Die Drei Schluchten des Yangzi, 15.04 bis 10.05.2015

Fahrt nach Zhenping, 12 km, bedeckt

Königsettappe. 113 Kilometer. Ein mörderischer Aufstieg.
Es hat sich zugezogen, wie erwartet, denn heute ist für den ganzen Tag Regen angekündigt. Als wir dann gegen halb acht langsam losradeln ist es aber noch trocken und angenehm kühl. Wir wagen zu hoffen, dass der Regen heute ausbleibt. So geht es die ersten 12 km, dann kommt der erste Tunnel und nach dem Tunnel…der Regen, und zwar so heftig, dass ich in kürzester Zeit völlig durchnässt bin. Und dass meine Regenjacke nicht mehr wasserdicht ist, merke ich dann auch gleich bei der Gelegenheit. Die anderen haben schneller reagiert und sind zu Xiao Yang in den Wagen geflohen.

Schnell sind sich alle darüber einig, die heutige Etappe in Xiao Yang‘s Wagen im Trockenen zurückzulegen und so machen wir es uns, so weit das geht, auf den spärlichen Sitzgelegenheiten bequem und tuen das, was wir am besten können: Sprüche klopfen. Dann geht es weiter. Xiao Yang ist ein rasanter Fahrer und es geht zackig den Berg hinauf. Dann eine Bodenwelle und auf einmal RUMMMS!!! – Die beiden Räder, die an der Kofferraumklappe angeschnallt waren, liegen samt Gestell hinter uns auf der Strasse. Wir binden die Räder schnell auseinander und stapeln sie auf die beiden übrigen im Auto.

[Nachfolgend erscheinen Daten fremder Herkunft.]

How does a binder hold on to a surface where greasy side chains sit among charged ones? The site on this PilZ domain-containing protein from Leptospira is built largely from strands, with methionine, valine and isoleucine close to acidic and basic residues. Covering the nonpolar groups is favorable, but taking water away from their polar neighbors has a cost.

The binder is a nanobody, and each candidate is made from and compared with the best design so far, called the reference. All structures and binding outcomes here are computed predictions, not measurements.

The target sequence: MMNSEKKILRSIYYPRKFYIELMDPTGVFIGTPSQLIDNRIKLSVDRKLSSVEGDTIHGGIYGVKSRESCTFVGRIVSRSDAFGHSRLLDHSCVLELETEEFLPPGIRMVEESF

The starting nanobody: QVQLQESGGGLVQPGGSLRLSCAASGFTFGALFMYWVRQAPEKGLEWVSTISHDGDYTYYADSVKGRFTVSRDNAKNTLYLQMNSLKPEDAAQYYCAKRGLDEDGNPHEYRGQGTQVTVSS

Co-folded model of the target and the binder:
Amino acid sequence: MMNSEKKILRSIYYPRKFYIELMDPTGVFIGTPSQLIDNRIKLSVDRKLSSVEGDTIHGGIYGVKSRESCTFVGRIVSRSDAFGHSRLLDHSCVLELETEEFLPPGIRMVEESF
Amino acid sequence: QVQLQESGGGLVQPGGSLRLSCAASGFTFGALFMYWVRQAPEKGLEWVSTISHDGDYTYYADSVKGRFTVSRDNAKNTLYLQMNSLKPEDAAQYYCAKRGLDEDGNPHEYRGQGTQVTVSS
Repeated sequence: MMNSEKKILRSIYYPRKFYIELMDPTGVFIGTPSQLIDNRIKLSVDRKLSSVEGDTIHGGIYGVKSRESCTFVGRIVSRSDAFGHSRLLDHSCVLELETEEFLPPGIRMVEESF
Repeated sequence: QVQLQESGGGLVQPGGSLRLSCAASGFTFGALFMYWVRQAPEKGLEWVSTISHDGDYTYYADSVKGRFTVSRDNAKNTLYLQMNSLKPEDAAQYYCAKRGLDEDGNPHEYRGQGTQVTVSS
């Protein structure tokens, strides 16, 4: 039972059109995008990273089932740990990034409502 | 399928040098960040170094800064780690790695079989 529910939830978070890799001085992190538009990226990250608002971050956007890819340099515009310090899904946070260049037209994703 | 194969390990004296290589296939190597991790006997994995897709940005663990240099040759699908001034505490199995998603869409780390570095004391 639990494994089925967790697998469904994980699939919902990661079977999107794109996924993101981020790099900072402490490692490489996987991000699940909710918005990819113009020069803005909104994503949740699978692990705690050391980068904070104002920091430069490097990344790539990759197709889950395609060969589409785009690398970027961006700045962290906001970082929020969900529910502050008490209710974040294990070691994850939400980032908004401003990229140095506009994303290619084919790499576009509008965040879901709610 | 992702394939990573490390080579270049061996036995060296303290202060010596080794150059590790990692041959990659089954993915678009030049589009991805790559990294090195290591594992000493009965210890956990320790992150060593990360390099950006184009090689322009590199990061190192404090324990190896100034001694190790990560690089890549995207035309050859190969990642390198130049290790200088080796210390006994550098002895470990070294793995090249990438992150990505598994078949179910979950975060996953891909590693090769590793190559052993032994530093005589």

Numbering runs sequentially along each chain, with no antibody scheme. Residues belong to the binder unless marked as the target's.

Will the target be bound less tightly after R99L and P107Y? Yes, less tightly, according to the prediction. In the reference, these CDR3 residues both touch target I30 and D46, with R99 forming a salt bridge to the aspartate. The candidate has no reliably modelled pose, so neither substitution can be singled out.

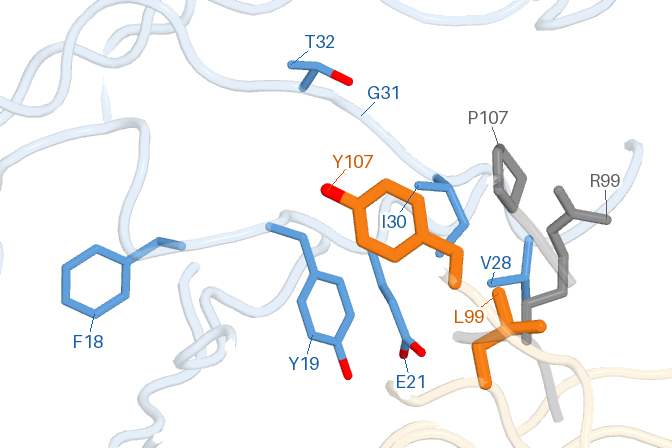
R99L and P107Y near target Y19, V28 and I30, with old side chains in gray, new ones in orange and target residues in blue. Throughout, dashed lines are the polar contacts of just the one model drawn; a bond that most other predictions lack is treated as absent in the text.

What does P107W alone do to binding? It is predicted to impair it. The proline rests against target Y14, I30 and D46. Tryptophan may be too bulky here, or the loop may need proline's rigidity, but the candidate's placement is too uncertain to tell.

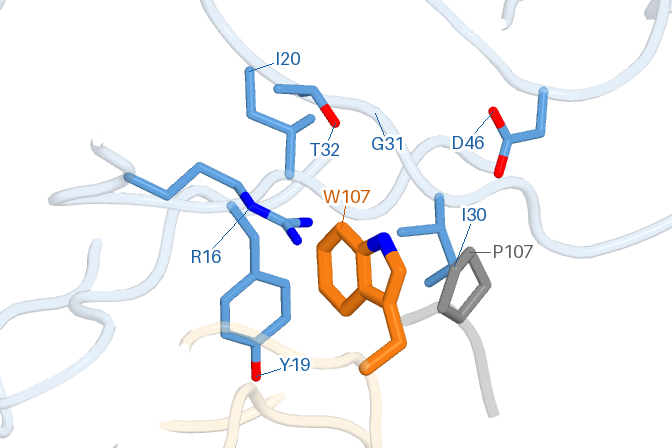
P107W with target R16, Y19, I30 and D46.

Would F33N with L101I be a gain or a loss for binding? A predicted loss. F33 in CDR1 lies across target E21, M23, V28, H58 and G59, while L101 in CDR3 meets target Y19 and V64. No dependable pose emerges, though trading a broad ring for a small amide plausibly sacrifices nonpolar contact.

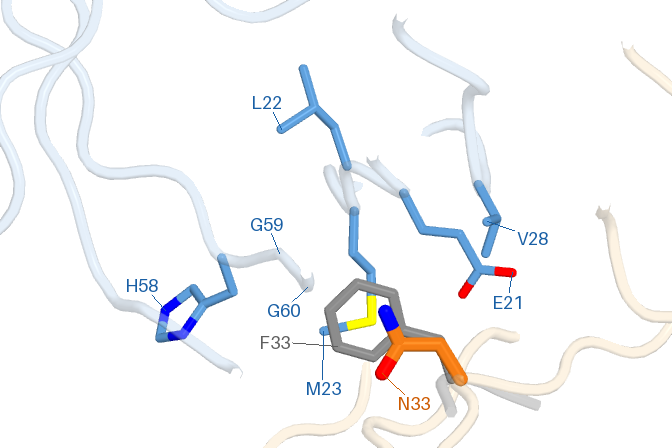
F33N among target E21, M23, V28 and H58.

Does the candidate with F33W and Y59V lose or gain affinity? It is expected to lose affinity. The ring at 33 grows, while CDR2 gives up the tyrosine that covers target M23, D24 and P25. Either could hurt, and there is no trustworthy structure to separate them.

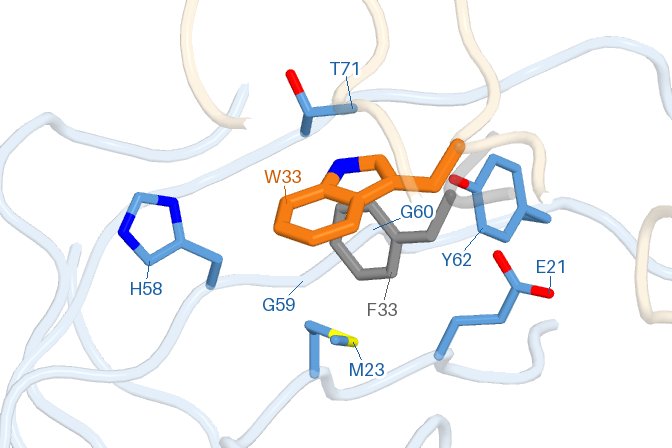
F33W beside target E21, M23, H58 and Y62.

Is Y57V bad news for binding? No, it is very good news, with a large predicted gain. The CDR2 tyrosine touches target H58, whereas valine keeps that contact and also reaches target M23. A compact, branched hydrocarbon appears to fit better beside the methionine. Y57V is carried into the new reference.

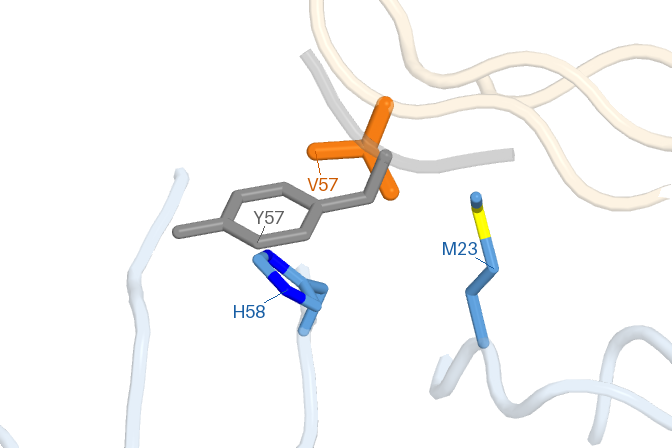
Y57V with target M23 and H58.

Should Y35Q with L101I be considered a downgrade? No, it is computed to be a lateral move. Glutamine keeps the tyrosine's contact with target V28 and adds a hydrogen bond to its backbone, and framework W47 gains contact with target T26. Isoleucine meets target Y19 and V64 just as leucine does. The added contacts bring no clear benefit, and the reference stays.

Bei jeder Kurve, jeder Bodenwelle und jedem Schlagloch klappern und ächzen unsere Räder gefährlich. Gerade erst so schön neu eingestellt und schon wieder alles verdorben – wir befürchten das schlimmste für unsere fahrbaren Untergestelle, die uns ja immerhin noch auf vier langen und anstrengenden Etappen durch China tragen sollen.

Aber der Reihe nach. Nachdem wir dann die Räder also verstaut haben und uns wieder zusammensortiert haben geht es weiter bergauf und bergauf und bergauf. Durch den Dunst können wir die schöne Landschaft erahnen aber auch die Anstrengung, die uns dieser Anstieg gekostet hätte. Günther scheint bei diesem Gedanken ganz zufrieden mit dem Regen. Irgendwann ist der Pass erreicht und dahinter eine Straßensperre. Wer hätte das gedacht, eine Baustelle!?! Na so was. Offensichtlich gab es einen Erdrutsch und nun muss da die Straße gebaut werden. Selbst mit dem Rad wären wir da nicht durchgekommen. Erst recht nicht mit dem Auto.

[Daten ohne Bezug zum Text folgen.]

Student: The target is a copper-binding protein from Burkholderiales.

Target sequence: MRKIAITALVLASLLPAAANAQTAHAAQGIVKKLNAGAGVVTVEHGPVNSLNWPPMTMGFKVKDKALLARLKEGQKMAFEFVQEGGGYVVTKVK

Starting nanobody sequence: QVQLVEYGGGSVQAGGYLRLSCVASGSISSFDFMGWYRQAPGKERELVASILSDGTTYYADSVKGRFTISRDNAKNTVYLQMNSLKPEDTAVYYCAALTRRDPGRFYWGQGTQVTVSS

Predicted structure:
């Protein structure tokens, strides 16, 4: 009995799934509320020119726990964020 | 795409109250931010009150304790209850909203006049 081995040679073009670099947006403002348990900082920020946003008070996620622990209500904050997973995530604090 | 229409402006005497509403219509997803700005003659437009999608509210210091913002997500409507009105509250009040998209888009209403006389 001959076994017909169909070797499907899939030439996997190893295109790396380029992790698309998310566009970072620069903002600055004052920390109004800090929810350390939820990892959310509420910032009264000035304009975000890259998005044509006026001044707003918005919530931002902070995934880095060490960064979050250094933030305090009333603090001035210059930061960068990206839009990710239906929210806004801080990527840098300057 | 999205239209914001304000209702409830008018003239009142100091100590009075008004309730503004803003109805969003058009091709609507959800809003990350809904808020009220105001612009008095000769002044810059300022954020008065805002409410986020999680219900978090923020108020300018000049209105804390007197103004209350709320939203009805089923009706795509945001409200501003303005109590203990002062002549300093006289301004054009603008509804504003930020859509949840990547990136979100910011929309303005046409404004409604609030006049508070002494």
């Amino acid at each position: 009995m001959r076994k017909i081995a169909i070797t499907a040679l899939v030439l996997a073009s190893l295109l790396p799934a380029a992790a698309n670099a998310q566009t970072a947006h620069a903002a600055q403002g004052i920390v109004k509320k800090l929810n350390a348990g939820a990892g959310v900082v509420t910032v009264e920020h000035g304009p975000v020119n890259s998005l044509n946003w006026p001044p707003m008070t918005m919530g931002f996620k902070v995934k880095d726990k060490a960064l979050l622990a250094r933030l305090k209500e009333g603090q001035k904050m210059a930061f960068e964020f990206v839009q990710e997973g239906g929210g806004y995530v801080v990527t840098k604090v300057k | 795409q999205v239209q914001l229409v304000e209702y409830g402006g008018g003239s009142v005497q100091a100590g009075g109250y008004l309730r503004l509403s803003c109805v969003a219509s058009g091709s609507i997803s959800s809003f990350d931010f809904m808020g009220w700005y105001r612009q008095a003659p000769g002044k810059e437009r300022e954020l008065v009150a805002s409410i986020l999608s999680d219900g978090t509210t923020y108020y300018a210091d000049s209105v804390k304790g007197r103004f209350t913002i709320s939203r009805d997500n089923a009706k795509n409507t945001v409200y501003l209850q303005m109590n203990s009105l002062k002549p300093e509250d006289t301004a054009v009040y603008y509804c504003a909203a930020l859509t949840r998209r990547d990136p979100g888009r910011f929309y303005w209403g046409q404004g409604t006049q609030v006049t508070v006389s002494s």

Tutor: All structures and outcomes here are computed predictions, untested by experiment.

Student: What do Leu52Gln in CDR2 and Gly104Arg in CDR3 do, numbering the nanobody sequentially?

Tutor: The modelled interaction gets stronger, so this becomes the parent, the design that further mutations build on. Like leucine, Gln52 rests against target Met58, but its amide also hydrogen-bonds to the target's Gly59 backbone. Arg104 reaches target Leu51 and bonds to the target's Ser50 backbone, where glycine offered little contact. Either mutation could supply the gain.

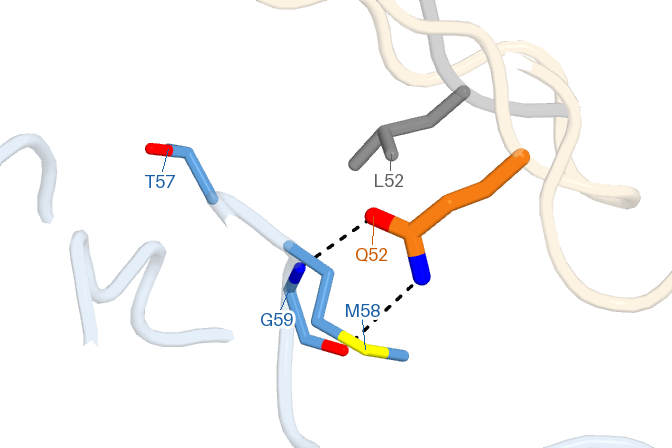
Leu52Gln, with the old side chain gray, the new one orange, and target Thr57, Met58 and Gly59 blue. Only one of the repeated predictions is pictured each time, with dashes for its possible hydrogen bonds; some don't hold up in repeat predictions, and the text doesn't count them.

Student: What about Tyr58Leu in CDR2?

Also geht es wieder zurück. Bergab. Bergab. Hinter uns klappern die Räder. Irgendwann biegen wir links in eine kleine Straße, die uns durch die Berge führt. Die Landschaft ist wunderschön. Grüne Hügel, ab und an ein Gehöft und alles entlang eines schmalen Bergbächleins, dessen Wasser über die Steine ins Tal plätschert. Leichter Nebel ist aufgezogen. Der Weg ist außerdem nahezu unbefahren. Irgendwann biegen wir wieder in eine große Straße, die parallel zu unserer ursprünglichen Strecke verläuft. Die Landschaft bleibt schön.

Dann das erste heftige Ruckeln, es kündigt an, was uns den Rest der Strecke erwartet. Diese Straße wird gebaut. Daher ist sie über weite Strecken bereits aufgebrochen oder mit Schlaglöchern übersät. Auch der ein oder andere Stau hält uns auf. Im Auto wird es immer unbequemer und langsam macht sich auch das leicht penetrante Odeur der Stinkfrucht bemerkbar, die wir gestern Abend noch gekauft und im Wagen gelagert haben.

Wir schlafen und frieren alle ein bisschen vor uns hin und das erste mal verlangt meine Gruppe kein Picknick im Wald, sondern…. eine heiße Nudelsuppe. Daher entscheiden wir uns, in Zhenping nicht sofort ins Hotel zu fahren, sondern erstmal einen Stop an einem Nudelimbiss zu machen.

Pünktlich gegen halb drei sind wir dann im Hotel und müssen leider fest stellen, dass die Räder den Transport nicht so ganz unbeschadet überstanden haben. Meines klappert ziemlich erbärmlich und bei Eckart‘s Rad ist die Bremse abgerissen.

Jetzt hoffen wir alle auf trockenes Wetter, weniger Pannen und -bitte, bitte- weniger Baustellen.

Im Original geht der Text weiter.